What the exercise asks:
Could you copy every record below exactly, leaving out the pictures?

The input:
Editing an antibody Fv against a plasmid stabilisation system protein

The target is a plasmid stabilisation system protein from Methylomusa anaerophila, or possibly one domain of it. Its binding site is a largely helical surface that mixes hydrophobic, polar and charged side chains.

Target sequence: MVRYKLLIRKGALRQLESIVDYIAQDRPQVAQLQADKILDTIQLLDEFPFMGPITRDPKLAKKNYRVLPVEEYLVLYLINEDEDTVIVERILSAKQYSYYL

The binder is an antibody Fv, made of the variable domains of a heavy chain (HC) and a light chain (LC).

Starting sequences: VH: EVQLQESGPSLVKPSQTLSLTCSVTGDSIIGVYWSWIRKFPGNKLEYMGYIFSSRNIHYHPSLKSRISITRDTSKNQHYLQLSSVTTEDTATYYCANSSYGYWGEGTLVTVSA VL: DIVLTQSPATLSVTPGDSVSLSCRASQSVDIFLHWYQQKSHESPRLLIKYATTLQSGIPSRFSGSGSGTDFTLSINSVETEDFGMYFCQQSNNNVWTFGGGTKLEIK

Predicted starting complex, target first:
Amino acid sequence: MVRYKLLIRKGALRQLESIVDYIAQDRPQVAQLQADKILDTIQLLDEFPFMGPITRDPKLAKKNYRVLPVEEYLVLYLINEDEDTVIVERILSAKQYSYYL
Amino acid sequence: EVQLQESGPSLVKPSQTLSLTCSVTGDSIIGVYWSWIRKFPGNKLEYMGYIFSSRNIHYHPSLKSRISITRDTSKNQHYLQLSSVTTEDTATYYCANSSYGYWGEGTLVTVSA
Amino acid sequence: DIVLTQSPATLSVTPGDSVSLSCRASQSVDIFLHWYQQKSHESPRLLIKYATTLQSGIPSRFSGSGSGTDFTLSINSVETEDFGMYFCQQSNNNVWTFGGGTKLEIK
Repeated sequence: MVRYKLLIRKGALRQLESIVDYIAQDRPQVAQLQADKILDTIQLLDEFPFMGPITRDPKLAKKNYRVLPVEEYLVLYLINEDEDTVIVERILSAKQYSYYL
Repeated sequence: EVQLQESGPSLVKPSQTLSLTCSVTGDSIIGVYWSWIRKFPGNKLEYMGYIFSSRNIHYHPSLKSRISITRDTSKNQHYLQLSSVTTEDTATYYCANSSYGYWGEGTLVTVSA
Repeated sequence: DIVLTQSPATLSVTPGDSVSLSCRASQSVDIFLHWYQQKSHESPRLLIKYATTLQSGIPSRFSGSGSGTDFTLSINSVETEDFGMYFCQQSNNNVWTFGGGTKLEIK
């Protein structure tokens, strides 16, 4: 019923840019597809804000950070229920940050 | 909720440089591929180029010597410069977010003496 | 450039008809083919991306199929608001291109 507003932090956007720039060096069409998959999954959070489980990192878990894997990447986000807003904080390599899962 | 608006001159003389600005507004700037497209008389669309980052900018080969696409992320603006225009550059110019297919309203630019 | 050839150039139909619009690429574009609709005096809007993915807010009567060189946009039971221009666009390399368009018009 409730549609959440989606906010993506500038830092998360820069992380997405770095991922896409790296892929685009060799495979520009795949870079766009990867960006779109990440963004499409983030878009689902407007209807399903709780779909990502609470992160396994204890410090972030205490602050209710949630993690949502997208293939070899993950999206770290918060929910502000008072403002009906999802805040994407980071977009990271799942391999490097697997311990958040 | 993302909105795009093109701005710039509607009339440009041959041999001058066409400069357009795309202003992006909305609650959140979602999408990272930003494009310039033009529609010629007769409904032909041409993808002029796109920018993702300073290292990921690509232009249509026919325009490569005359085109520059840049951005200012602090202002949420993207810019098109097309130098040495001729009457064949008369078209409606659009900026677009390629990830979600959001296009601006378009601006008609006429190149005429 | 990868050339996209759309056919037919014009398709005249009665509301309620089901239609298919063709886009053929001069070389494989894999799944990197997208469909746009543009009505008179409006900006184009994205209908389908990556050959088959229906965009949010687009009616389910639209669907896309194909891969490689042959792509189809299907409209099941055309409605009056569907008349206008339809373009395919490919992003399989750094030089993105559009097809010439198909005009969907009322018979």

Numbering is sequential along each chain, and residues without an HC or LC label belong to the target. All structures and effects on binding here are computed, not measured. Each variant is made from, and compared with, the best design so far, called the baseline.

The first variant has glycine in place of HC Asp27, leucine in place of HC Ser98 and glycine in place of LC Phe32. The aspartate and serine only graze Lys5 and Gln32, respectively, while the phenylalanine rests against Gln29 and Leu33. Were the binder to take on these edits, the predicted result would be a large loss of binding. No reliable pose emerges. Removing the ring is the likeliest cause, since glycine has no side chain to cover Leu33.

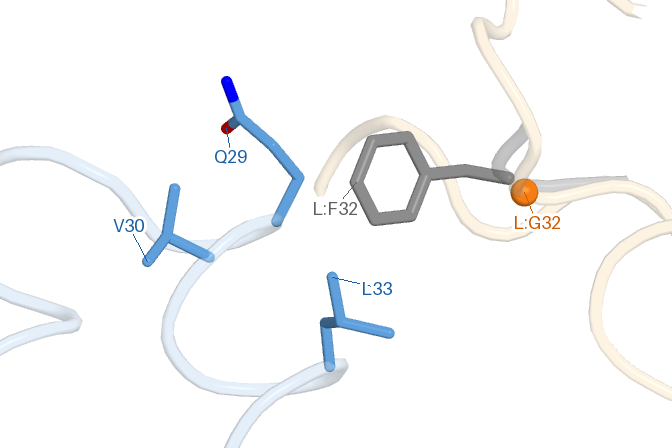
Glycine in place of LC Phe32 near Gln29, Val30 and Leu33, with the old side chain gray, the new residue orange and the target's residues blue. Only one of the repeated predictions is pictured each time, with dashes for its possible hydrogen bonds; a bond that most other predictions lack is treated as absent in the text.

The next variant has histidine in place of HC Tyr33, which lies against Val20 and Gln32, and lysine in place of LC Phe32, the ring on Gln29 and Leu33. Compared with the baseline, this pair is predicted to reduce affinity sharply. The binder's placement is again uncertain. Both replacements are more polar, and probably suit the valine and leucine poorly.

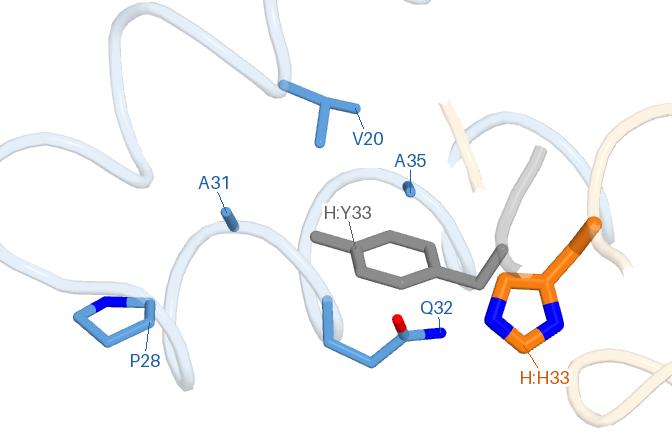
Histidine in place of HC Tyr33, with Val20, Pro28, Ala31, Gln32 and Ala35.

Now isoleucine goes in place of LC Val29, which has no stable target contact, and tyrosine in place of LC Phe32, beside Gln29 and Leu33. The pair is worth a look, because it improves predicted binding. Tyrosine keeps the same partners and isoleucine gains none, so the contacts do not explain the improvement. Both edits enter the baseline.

Answer to the exercise:
Editing an antibody Fv against a plasmid stabilisation system protein

The target is a plasmid stabilisation system protein from Methylomusa anaerophila, or possibly one domain of it. Its binding site is a largely helical surface that mixes hydrophobic, polar and charged side chains.

Target sequence: MVRYKLLIRKGALRQLESIVDYIAQDRPQVAQLQADKILDTIQLLDEFPFMGPITRDPKLAKKNYRVLPVEEYLVLYLINEDEDTVIVERILSAKQYSYYL

The binder is an antibody Fv, made of the variable domains of a heavy chain (HC) and a light chain (LC).

Starting sequences: VH: EVQLQESGPSLVKPSQTLSLTCSVTGDSIIGVYWSWIRKFPGNKLEYMGYIFSSRNIHYHPSLKSRISITRDTSKNQHYLQLSSVTTEDTATYYCANSSYGYWGEGTLVTVSA VL: DIVLTQSPATLSVTPGDSVSLSCRASQSVDIFLHWYQQKSHESPRLLIKYATTLQSGIPSRFSGSGSGTDFTLSINSVETEDFGMYFCQQSNNNVWTFGGGTKLEIK

Predicted starting complex, target first:
Amino acid sequence: MVRYKLLIRKGALRQLESIVDYIAQDRPQVAQLQADKILDTIQLLDEFPFMGPITRDPKLAKKNYRVLPVEEYLVLYLINEDEDTVIVERILSAKQYSYYL
Amino acid sequence: EVQLQESGPSLVKPSQTLSLTCSVTGDSIIGVYWSWIRKFPGNKLEYMGYIFSSRNIHYHPSLKSRISITRDTSKNQHYLQLSSVTTEDTATYYCANSSYGYWGEGTLVTVSA
Amino acid sequence: DIVLTQSPATLSVTPGDSVSLSCRASQSVDIFLHWYQQKSHESPRLLIKYATTLQSGIPSRFSGSGSGTDFTLSINSVETEDFGMYFCQQSNNNVWTFGGGTKLEIK
Repeated sequence: MVRYKLLIRKGALRQLESIVDYIAQDRPQVAQLQADKILDTIQLLDEFPFMGPITRDPKLAKKNYRVLPVEEYLVLYLINEDEDTVIVERILSAKQYSYYL
Repeated sequence: EVQLQESGPSLVKPSQTLSLTCSVTGDSIIGVYWSWIRKFPGNKLEYMGYIFSSRNIHYHPSLKSRISITRDTSKNQHYLQLSSVTTEDTATYYCANSSYGYWGEGTLVTVSA
Repeated sequence: DIVLTQSPATLSVTPGDSVSLSCRASQSVDIFLHWYQQKSHESPRLLIKYATTLQSGIPSRFSGSGSGTDFTLSINSVETEDFGMYFCQQSNNNVWTFGGGTKLEIK
């Protein structure tokens, strides 16, 4: 019923840019597809804000950070229920940050 | 909720440089591929180029010597410069977010003496 | 450039008809083919991306199929608001291109 507003932090956007720039060096069409998959999954959070489980990192878990894997990447986000807003904080390599899962 | 608006001159003389600005507004700037497209008389669309980052900018080969696409992320603006225009550059110019297919309203630019 | 050839150039139909619009690429574009609709005096809007993915807010009567060189946009039971221009666009390399368009018009 409730549609959440989606906010993506500038830092998360820069992380997405770095991922896409790296892929685009060799495979520009795949870079766009990867960006779109990440963004499409983030878009689902407007209807399903709780779909990502609470992160396994204890410090972030205490602050209710949630993690949502997208293939070899993950999206770290918060929910502000008072403002009906999802805040994407980071977009990271799942391999490097697997311990958040 | 993302909105795009093109701005710039509607009339440009041959041999001058066409400069357009795309202003992006909305609650959140979602999408990272930003494009310039033009529609010629007769409904032909041409993808002029796109920018993702300073290292990921690509232009249509026919325009490569005359085109520059840049951005200012602090202002949420993207810019098109097309130098040495001729009457064949008369078209409606659009900026677009390629990830979600959001296009601006378009601006008609006429190149005429 | 990868050339996209759309056919037919014009398709005249009665509301309620089901239609298919063709886009053929001069070389494989894999799944990197997208469909746009543009009505008179409006900006184009994205209908389908990556050959088959229906965009949010687009009616389910639209669907896309194909891969490689042959792509189809299907409209099941055309409605009056569907008349206008339809373009395919490919992003399989750094030089993105559009097809010439198909005009969907009322018979």

Numbering is sequential along each chain, and residues without an HC or LC label belong to the target. All structures and effects on binding here are computed, not measured. Each variant is made from, and compared with, the best design so far, called the baseline.

The first variant has glycine in place of HC Asp27, leucine in place of HC Ser98 and glycine in place of LC Phe32. The aspartate and serine only graze Lys5 and Gln32, respectively, while the phenylalanine rests against Gln29 and Leu33. Were the binder to take on these edits, the predicted result would be a large loss of binding. No reliable pose emerges. Removing the ring is the likeliest cause, since glycine has no side chain to cover Leu33.

Glycine in place of LC Phe32 near Gln29, Val30 and Leu33, with the old side chain gray, the new residue orange and the target's residues blue. Only one of the repeated predictions is pictured each time, with dashes for its possible hydrogen bonds; a bond that most other predictions lack is treated as absent in the text.

The next variant has histidine in place of HC Tyr33, which lies against Val20 and Gln32, and lysine in place of LC Phe32, the ring on Gln29 and Leu33. Compared with the baseline, this pair is predicted to reduce affinity sharply. The binder's placement is again uncertain. Both replacements are more polar, and probably suit the valine and leucine poorly.

Histidine in place of HC Tyr33, with Val20, Pro28, Ala31, Gln32 and Ala35.

Now isoleucine goes in place of LC Val29, which has no stable target contact, and tyrosine in place of LC Phe32, beside Gln29 and Leu33. The pair is worth a look, because it improves predicted binding. Tyrosine keeps the same partners and isoleucine gains none, so the contacts do not explain the improvement. Both edits enter the baseline.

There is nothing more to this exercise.